Provided data: Begin

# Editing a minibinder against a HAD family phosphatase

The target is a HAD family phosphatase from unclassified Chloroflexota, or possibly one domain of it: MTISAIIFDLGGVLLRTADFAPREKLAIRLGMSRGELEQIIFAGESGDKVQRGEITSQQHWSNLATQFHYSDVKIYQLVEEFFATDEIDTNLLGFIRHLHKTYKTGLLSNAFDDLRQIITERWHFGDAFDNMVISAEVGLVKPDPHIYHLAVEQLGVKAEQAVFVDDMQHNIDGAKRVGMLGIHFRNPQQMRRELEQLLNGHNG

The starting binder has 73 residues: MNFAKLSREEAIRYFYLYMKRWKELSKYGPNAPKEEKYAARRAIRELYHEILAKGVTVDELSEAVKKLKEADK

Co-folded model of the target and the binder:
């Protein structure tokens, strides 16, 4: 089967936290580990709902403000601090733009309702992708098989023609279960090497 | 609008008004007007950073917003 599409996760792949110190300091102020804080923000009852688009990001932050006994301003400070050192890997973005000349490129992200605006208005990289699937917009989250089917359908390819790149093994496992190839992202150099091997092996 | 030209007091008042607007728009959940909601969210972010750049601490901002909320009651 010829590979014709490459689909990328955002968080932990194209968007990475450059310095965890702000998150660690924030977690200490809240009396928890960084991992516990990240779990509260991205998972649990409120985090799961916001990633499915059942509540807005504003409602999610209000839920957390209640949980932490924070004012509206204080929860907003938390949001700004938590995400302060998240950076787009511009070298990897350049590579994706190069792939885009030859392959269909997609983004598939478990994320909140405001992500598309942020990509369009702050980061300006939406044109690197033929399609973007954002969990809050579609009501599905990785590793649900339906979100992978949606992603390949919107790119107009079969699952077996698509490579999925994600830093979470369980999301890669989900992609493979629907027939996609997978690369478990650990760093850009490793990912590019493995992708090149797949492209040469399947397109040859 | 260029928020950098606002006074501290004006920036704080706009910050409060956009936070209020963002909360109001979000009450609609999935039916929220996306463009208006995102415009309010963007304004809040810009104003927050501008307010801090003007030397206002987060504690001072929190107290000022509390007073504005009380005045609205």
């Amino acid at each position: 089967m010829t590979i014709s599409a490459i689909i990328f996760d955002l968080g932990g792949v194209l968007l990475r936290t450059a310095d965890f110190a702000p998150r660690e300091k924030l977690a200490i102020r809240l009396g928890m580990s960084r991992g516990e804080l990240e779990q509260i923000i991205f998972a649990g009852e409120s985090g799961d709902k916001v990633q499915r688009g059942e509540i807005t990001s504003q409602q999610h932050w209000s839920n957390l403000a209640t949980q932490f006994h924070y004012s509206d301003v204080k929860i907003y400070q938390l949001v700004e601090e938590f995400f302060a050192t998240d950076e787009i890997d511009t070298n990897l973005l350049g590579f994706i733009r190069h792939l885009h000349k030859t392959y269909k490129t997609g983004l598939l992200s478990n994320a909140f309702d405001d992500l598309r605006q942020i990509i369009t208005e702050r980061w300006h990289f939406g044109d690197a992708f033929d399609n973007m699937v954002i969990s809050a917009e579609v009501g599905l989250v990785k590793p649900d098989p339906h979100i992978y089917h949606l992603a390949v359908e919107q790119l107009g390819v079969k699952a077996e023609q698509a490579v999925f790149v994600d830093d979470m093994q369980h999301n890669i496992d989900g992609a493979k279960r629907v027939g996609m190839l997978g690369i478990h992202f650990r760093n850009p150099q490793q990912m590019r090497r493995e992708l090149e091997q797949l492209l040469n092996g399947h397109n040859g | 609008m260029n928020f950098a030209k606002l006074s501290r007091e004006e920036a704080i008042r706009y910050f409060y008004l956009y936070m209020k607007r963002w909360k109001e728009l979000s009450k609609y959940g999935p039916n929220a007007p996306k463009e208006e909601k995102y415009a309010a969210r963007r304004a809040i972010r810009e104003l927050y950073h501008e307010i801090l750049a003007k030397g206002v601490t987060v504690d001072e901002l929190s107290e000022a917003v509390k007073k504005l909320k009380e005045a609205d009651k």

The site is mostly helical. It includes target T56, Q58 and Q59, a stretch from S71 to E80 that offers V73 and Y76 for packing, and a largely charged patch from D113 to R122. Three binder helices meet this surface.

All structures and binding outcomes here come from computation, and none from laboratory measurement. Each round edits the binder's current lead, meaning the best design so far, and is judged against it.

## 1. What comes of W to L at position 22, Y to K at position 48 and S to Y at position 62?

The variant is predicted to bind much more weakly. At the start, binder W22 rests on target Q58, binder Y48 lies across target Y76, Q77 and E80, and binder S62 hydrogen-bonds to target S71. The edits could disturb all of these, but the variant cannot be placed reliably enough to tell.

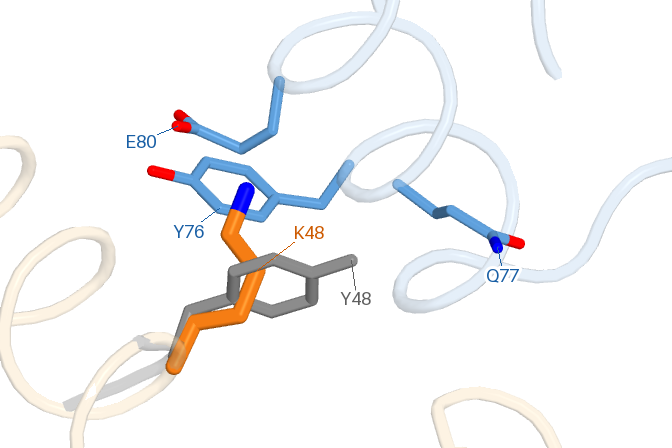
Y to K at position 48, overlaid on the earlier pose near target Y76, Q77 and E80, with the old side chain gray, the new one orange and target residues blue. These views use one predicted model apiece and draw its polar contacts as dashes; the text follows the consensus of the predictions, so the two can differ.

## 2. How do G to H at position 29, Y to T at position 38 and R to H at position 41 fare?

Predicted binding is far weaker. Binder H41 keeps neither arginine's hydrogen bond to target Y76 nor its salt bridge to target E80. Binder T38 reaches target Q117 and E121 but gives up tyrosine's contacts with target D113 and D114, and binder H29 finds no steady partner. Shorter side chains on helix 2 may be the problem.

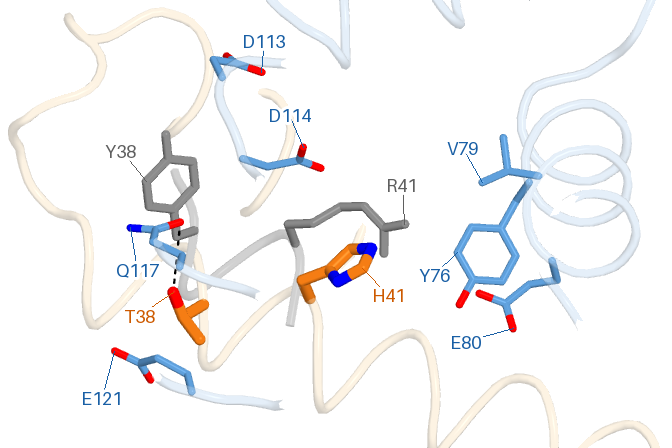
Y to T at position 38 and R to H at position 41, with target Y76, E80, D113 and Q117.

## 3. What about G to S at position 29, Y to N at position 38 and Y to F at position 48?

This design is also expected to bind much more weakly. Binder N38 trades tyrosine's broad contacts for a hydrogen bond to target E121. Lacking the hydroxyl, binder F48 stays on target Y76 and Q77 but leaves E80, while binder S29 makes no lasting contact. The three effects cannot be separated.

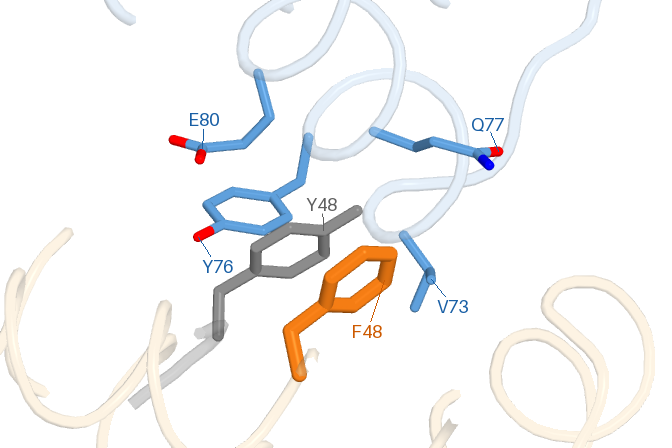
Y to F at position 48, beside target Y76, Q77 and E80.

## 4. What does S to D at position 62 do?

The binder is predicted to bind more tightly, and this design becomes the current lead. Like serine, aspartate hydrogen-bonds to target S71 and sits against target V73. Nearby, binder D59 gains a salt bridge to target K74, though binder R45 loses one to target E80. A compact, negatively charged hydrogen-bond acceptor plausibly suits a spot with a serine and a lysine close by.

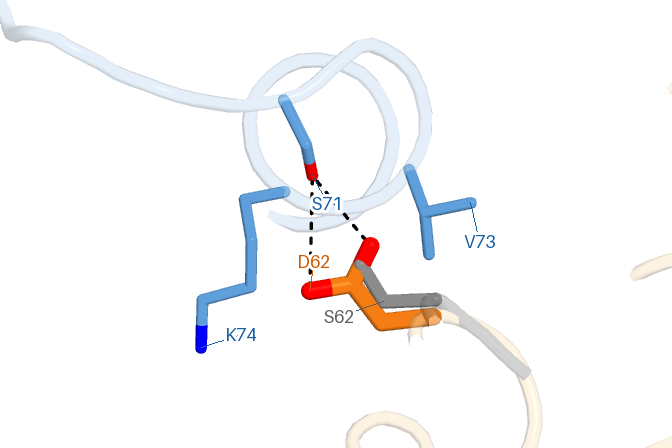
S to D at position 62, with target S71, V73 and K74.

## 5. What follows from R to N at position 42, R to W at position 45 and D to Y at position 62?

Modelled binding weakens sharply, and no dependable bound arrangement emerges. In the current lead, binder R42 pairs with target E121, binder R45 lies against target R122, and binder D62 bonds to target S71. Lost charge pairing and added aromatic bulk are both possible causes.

Provided data: End

▸ About this exercise
Go through the listing above and write out exactly the lines starting with the one holding "Y to K at position 48, overlaid" and running through the one holding "## 2. How do", ends included, and no others.

▸ Answer box
Y to K at position 48, overlaid on the earlier pose near target Y76, Q77 and E80, with the old side chain gray, the new one orange and target residues blue. These views use one predicted model apiece and draw its polar contacts as dashes; the text follows the consensus of the predictions, so the two can differ.

## 2. How do G to H at position 29, Y to T at position 38 and R to H at position 41 fare?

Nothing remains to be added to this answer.